Characterization of pullulan produced from beet molasses by Aureobasidium pullulans in a stirred tank reactor under varying agitation

The molecular characteristics of pullulan produced from beet molasses, following their pretreatment with sulfuric acid and activated carbon, by Aureobasidium pullulans P56 (a melanin-deficient strain) in a stirred tank fermentor under varying agitation conditions have been examined. A maximum pullulan concentration of 49 g l−1, biomass dry weight of 25 g l−1, pullulan yield of 50% and sugar utilization of 97% were achieved at an initial sugar concentration in the medium of 100 g l−1 and impeller speed of 700 rpm; under these conditions the pO2 levels in the bioreactor were maintained at low levels of dissolved O2 saturation (∼7%). Structural characterization of the isolated polysaccharides from the fermentation broths by 13C NMR spectroscopy and pullulanase digestion combined with size exclusion chromatography confirmed the identity of pullulan and the homogeneity (>94% d.b.) of the elaborated polysaccharides by the microorganism. The exopolysaccharide preparations were also free of contaminating proteins. Using multiangle laser light scattering (MALLS) and refractive index (RI) detectors, in conjunction with high-performance size-exclusion chromatography (HPSEC), molecular size distributions and estimates of the molecular weight (Mw=5.3–14.7×104), root-mean square of the radius of gyration (Rg=24–33 nm) and polydispersity index (Mw/Mn=1.7–2.6) were obtained.
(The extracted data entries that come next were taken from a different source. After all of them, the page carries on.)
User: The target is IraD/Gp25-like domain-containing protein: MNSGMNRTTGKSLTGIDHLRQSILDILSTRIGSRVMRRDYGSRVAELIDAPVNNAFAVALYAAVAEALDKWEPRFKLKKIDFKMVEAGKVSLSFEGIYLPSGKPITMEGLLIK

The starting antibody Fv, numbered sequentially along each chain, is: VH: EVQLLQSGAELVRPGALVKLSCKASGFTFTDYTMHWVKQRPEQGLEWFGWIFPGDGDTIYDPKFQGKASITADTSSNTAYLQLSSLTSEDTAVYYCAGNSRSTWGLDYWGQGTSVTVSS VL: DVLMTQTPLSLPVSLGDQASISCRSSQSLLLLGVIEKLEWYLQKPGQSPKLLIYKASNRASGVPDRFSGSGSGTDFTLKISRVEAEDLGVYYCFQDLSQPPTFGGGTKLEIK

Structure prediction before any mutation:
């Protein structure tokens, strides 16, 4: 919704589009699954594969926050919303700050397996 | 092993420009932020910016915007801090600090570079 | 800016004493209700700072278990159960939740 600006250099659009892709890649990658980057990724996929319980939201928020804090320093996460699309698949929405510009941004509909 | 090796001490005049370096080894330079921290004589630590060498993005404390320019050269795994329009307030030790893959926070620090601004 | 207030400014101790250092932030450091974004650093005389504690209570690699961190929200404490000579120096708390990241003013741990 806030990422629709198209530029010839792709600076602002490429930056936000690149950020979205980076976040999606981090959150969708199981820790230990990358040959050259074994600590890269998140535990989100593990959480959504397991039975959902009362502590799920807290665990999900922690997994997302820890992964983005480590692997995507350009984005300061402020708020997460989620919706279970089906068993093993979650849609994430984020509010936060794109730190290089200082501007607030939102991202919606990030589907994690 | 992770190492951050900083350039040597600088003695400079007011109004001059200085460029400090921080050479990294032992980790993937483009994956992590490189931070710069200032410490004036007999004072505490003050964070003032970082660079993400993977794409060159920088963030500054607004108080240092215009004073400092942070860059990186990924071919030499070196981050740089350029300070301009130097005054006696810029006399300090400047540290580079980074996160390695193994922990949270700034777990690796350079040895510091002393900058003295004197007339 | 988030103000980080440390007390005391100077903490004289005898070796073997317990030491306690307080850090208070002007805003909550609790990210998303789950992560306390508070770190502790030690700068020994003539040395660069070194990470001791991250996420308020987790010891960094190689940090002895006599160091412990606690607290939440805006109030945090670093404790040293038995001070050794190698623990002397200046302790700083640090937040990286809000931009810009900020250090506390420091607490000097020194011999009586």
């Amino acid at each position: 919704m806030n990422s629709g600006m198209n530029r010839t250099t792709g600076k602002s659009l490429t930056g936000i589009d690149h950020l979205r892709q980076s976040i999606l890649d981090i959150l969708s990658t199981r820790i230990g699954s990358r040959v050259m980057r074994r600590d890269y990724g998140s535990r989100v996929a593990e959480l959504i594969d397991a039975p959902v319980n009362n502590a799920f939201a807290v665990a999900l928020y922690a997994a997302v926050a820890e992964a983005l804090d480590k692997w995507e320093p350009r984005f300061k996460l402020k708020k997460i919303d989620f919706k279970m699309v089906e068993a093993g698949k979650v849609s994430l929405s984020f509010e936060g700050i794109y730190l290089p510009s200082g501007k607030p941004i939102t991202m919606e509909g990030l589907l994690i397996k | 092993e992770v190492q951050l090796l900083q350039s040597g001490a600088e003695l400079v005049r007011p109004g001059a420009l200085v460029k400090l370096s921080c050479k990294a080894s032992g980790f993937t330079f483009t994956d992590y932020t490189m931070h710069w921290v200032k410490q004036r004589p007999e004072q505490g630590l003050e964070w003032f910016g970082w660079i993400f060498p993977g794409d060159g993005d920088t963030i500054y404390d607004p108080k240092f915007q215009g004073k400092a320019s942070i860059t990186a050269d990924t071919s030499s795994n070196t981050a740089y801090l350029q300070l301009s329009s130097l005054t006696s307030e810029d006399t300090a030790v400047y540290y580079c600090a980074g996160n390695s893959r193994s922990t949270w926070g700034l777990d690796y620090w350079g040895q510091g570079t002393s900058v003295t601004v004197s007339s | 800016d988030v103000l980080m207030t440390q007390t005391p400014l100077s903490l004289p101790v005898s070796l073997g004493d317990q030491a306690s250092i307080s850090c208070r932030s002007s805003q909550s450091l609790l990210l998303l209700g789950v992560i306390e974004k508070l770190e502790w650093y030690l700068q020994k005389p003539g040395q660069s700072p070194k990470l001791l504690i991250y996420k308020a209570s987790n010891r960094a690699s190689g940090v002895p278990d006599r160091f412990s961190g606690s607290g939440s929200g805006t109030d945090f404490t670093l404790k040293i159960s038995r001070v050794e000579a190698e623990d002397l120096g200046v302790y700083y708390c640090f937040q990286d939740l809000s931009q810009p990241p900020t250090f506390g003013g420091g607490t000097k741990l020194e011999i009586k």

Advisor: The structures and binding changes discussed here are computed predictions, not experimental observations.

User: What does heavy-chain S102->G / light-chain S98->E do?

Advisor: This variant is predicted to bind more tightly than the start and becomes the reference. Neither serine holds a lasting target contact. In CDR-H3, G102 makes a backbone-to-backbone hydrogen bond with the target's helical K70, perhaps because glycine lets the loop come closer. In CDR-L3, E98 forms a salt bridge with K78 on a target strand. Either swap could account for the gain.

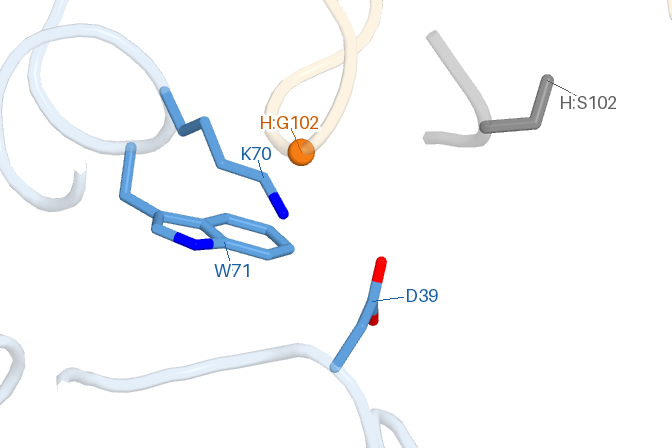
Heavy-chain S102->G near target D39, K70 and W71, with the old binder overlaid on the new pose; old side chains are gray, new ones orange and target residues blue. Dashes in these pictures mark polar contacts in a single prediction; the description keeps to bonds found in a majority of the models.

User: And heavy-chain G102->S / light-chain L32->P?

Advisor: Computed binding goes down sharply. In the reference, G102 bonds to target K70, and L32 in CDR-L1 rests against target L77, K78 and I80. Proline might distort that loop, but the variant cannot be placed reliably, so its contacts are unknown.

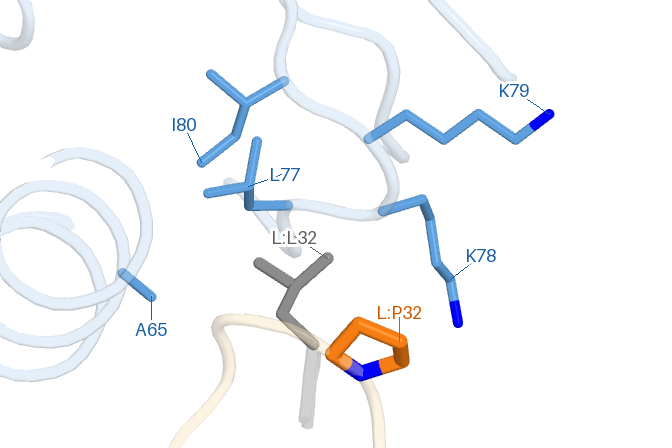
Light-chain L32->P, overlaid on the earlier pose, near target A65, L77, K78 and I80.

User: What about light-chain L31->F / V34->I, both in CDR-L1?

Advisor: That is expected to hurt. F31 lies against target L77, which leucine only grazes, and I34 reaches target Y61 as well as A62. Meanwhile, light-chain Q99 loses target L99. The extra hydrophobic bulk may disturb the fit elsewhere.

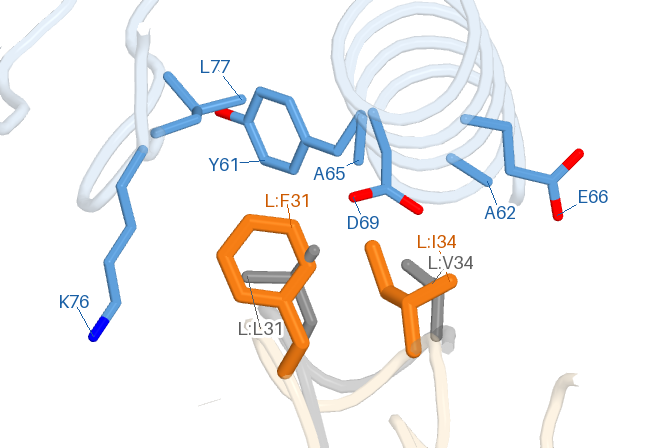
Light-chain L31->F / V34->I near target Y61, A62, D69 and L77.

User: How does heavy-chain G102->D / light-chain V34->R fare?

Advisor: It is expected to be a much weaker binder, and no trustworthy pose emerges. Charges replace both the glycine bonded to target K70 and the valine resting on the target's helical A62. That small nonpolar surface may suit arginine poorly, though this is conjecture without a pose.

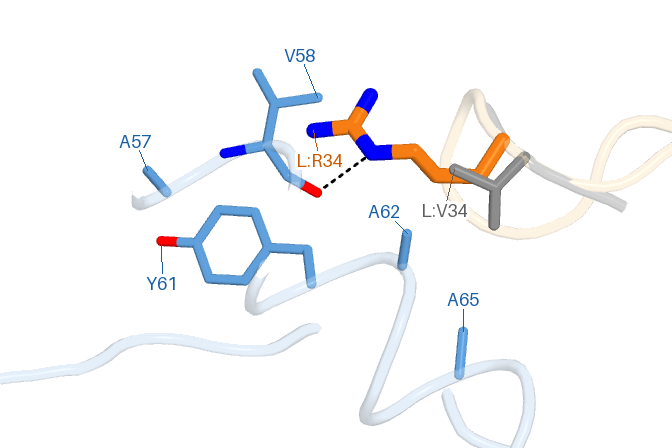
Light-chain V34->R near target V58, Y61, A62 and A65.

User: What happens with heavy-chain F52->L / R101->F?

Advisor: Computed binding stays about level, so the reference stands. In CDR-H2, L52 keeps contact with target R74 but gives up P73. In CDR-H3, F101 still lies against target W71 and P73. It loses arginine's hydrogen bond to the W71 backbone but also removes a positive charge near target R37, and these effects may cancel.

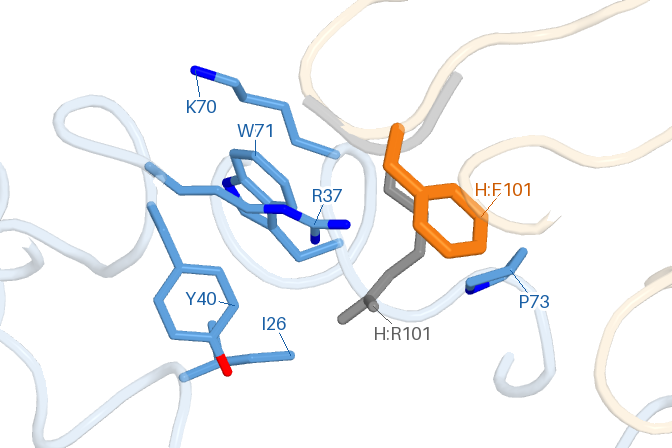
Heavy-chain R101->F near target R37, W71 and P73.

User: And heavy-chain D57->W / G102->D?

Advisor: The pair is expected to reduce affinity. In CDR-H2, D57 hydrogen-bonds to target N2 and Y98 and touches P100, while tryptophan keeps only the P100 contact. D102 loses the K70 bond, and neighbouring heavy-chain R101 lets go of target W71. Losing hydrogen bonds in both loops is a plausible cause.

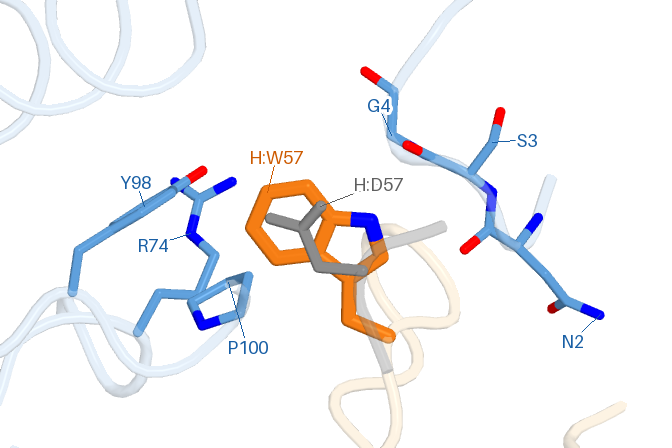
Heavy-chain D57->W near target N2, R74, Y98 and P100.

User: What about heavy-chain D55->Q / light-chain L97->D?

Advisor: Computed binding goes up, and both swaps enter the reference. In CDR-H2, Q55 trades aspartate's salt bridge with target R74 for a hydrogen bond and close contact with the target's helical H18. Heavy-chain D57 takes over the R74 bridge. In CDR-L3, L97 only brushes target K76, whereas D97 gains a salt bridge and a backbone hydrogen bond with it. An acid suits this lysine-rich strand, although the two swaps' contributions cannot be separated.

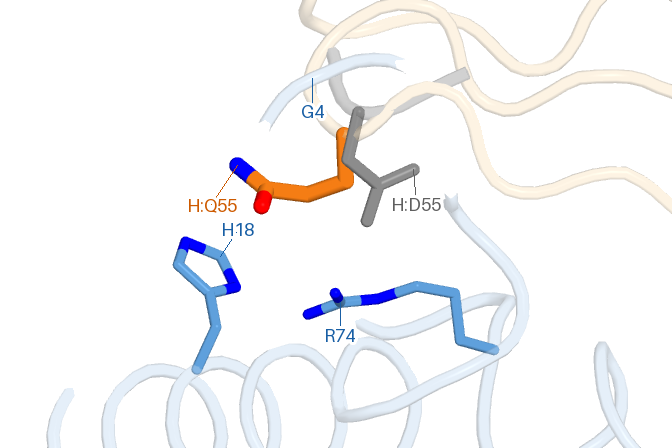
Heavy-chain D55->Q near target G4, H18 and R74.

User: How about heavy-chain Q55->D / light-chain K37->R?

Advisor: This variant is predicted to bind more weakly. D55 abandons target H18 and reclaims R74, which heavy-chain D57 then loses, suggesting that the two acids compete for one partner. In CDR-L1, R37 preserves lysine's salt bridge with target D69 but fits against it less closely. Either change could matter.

In most culture systems examined there was a reduction in the molecular size of the isolated polysaccharides as time of fermentation progressed. In the concentration range of 2.8–9.5% (w/v), the solution rheological behavior of the isolated pullulans was almost Newtonian (within 1 and 1200 s−1 at 20 °C). Overall, beet molasses were proven as an attractive fermentation medium for the production of pullulan by A. pullulans.